General information
- Type: Ultralight aircraft
- Manufacturer: Electric Aircraft Corporation
- Designer: Randall Fishman

History
- Manufactured: 2007–Present
- First flight: April, 2007

= Electric Aircraft Corporation ElectraFlyer Trike =

American electric ultralight trike

The Electric Aircraft Corporation ElectraFlyer Trike is an ultralight trike fitted with an electric motor, instead of a traditional gasoline engine.

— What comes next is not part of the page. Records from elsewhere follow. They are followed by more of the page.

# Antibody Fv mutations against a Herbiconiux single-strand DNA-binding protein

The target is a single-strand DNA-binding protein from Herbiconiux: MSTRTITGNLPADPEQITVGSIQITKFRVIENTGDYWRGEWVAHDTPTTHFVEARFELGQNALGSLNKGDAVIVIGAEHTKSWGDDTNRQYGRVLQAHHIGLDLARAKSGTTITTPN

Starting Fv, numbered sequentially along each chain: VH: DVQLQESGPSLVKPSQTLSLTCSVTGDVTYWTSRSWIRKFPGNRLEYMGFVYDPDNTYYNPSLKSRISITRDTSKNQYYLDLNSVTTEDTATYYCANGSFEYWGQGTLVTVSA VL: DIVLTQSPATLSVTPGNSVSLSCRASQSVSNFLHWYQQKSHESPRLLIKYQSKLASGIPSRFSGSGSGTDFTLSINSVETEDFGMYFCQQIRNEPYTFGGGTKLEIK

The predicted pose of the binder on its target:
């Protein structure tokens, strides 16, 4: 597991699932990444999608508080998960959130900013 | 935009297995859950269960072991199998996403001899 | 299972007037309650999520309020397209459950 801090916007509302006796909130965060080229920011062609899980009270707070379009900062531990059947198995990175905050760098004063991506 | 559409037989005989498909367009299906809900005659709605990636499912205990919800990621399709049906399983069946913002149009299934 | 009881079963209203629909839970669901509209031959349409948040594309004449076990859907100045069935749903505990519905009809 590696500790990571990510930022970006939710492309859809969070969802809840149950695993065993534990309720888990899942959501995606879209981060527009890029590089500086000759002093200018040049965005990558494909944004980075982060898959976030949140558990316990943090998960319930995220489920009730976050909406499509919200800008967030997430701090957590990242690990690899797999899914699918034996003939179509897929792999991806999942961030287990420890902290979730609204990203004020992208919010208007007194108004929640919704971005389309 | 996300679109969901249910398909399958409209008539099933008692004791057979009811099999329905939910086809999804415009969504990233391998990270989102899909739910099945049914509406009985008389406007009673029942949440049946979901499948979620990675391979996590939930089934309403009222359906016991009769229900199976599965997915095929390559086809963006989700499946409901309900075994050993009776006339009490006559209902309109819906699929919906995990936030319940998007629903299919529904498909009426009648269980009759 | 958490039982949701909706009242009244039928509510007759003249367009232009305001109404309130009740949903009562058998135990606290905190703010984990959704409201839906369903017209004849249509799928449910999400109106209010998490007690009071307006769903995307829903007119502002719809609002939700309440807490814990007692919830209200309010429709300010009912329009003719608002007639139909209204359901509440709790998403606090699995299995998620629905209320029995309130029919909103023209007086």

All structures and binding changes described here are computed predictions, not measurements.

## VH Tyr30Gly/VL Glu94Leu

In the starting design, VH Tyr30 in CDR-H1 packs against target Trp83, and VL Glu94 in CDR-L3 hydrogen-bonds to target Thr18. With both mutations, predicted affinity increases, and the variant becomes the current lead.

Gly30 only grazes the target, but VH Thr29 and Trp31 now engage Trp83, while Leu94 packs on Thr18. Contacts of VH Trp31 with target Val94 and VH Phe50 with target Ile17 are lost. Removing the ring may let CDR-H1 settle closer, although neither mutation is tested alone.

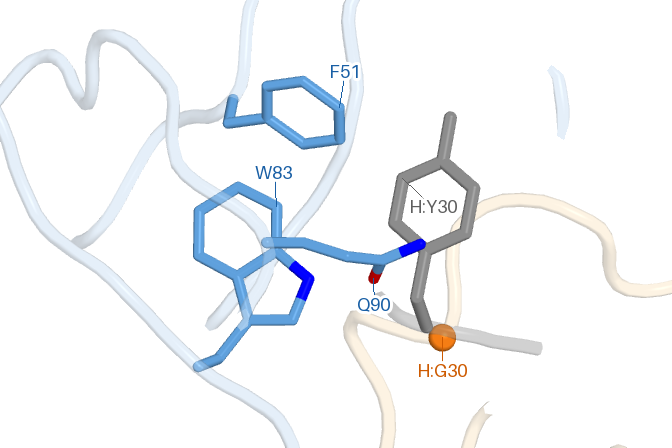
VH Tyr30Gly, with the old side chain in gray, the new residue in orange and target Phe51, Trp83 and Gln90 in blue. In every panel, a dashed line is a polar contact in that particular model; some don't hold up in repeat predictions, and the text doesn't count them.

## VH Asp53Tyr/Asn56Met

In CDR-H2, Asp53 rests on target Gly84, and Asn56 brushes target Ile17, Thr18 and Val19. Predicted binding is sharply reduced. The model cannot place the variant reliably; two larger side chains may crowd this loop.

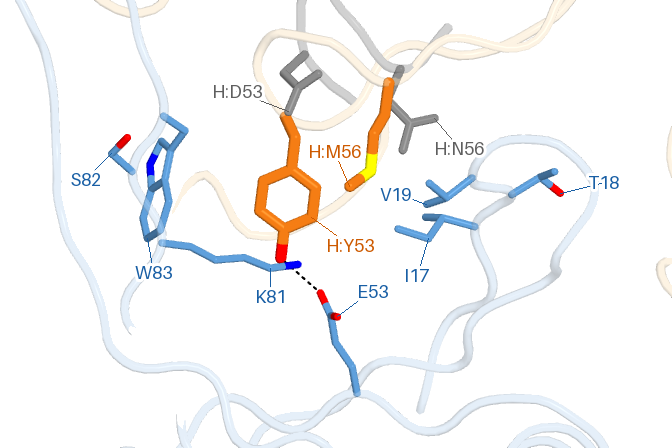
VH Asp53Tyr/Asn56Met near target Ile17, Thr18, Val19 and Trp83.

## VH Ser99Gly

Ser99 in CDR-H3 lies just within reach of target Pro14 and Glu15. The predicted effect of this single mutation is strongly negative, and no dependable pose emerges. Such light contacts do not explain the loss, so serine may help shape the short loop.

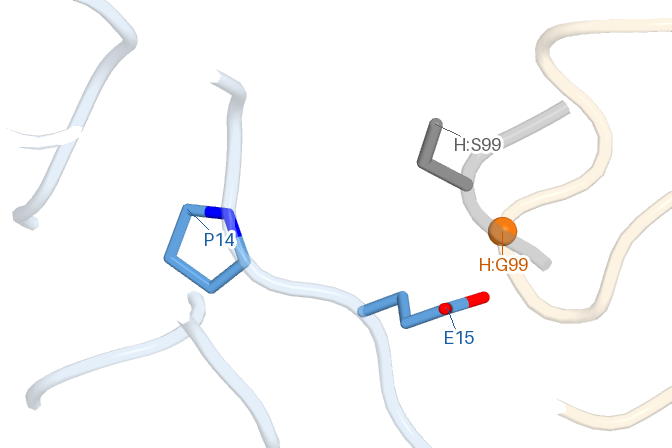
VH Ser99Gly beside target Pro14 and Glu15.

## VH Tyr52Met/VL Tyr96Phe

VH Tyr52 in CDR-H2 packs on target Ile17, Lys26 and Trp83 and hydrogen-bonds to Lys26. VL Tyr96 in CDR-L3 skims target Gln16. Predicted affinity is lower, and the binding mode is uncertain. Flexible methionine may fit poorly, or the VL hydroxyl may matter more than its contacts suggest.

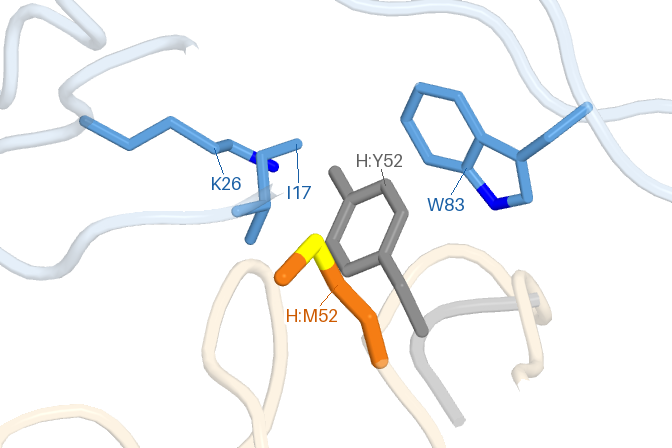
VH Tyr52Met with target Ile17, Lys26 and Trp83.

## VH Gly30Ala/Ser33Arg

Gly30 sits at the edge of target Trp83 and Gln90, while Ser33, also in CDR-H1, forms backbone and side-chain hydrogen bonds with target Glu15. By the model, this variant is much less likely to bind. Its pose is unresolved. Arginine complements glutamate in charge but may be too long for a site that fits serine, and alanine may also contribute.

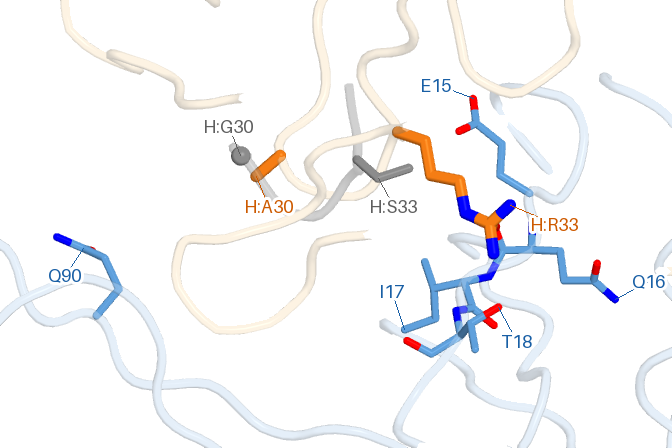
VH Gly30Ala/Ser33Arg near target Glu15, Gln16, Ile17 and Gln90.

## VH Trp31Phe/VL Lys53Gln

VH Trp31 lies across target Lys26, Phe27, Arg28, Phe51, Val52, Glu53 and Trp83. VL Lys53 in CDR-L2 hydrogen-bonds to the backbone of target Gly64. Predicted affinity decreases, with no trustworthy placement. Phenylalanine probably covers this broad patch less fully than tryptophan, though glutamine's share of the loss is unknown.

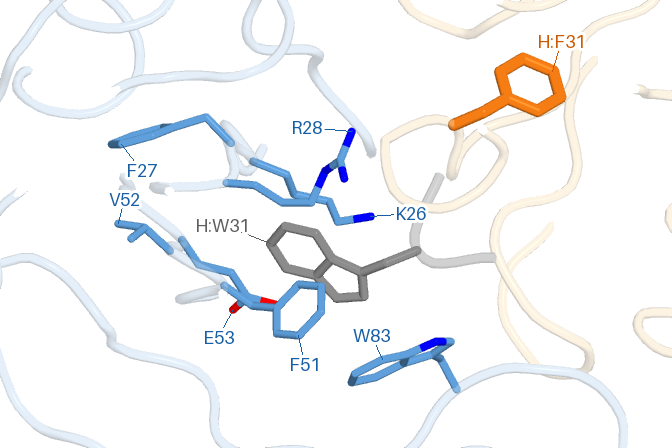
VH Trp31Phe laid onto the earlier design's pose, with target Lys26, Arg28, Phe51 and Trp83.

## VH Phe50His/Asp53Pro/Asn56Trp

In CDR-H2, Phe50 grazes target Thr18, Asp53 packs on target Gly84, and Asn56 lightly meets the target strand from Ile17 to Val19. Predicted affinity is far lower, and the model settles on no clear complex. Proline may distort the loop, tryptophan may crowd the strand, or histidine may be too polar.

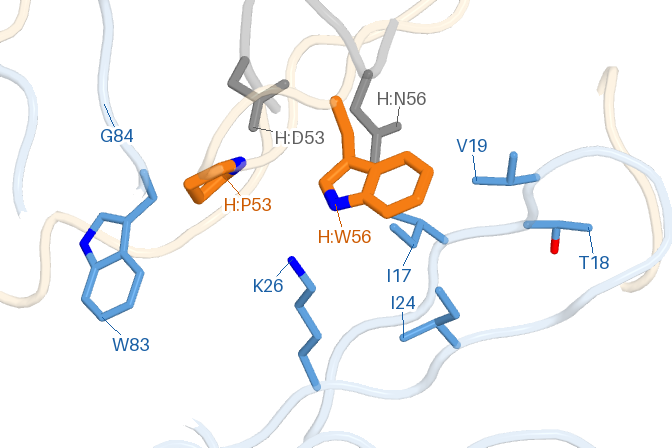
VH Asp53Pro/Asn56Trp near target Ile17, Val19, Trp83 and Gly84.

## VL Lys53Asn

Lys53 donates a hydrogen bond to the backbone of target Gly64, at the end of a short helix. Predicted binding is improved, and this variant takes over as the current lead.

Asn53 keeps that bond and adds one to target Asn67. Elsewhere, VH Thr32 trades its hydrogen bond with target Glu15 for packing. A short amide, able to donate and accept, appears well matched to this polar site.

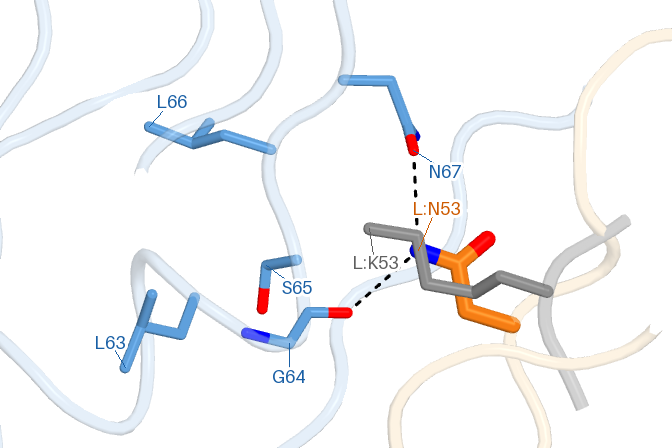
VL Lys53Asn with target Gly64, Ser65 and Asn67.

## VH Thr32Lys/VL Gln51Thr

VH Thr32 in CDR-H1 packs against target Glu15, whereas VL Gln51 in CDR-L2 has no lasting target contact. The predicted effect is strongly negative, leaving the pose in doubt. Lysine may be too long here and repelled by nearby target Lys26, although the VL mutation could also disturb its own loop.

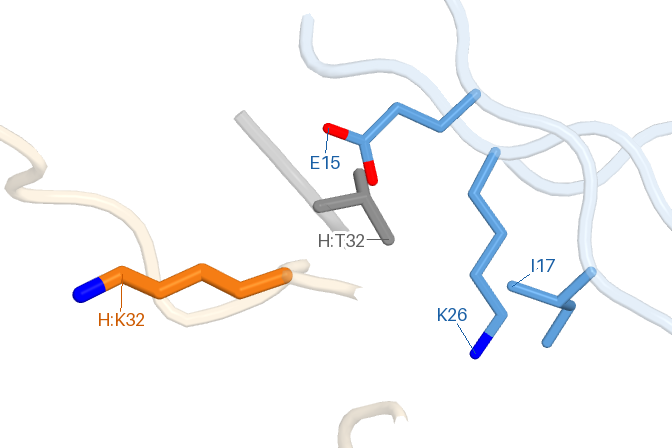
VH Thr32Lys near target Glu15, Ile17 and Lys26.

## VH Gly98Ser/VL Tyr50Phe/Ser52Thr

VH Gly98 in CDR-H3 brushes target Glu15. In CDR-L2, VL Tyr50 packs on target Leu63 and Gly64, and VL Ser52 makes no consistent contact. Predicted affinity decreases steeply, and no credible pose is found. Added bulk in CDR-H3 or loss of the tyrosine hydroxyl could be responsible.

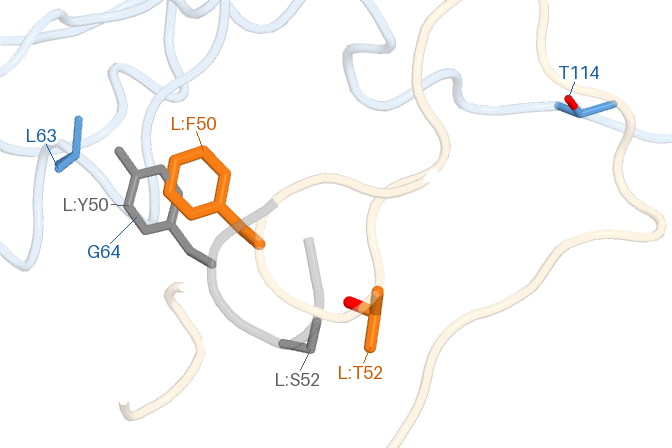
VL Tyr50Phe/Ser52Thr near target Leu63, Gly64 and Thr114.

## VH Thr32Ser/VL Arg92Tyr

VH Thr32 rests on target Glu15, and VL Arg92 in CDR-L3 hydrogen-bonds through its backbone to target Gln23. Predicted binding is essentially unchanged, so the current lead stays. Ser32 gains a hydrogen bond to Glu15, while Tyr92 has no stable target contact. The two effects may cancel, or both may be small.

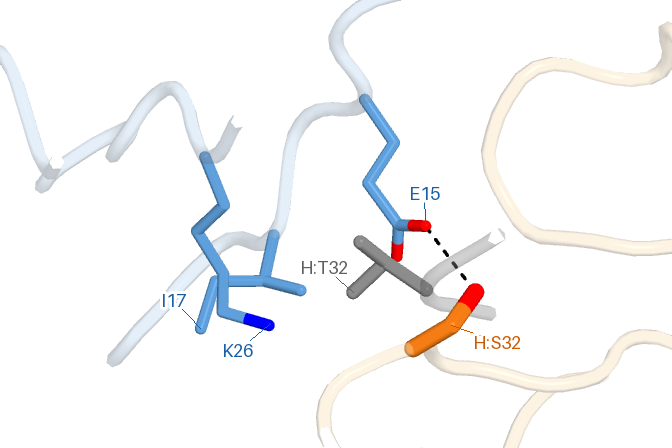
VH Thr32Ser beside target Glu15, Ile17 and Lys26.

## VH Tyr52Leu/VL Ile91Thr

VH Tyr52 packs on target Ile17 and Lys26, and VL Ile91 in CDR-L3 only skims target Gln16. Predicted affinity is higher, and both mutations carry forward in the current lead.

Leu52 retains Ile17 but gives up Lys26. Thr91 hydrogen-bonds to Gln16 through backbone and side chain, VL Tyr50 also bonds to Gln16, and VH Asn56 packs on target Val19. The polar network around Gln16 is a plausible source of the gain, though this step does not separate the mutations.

==Design and development==
The Electraflyer Trike is built to comply with Federal Aviation Regulations, part 103. The standard ElectraFlyer is equipped with a 5.6—kWh Lithium-ion polymer battery which powers an 19 hp Electric Aircraft Corporation Electra 1 electric motor — which can be optionally upgraded to a 40 hp motor. Depending on the number of battery packs mounted, the aircraft can fly for between one and two hours before it must be recharged for 5–6 hours using a standard 120 volt AC outlet. Charging time can be reduced to 2 hours using a 240 volt outlet.

Mounting a Stratus-model hang glider style wing, the total aircraft weight is less than 249 lb, depending on the options selected for engine, batteries, and other accessories such as a ballistic parachute.

It was awarded the Grand Champion Ultralight at the 2007 EAA AirVenture Oshkosh Fly-In.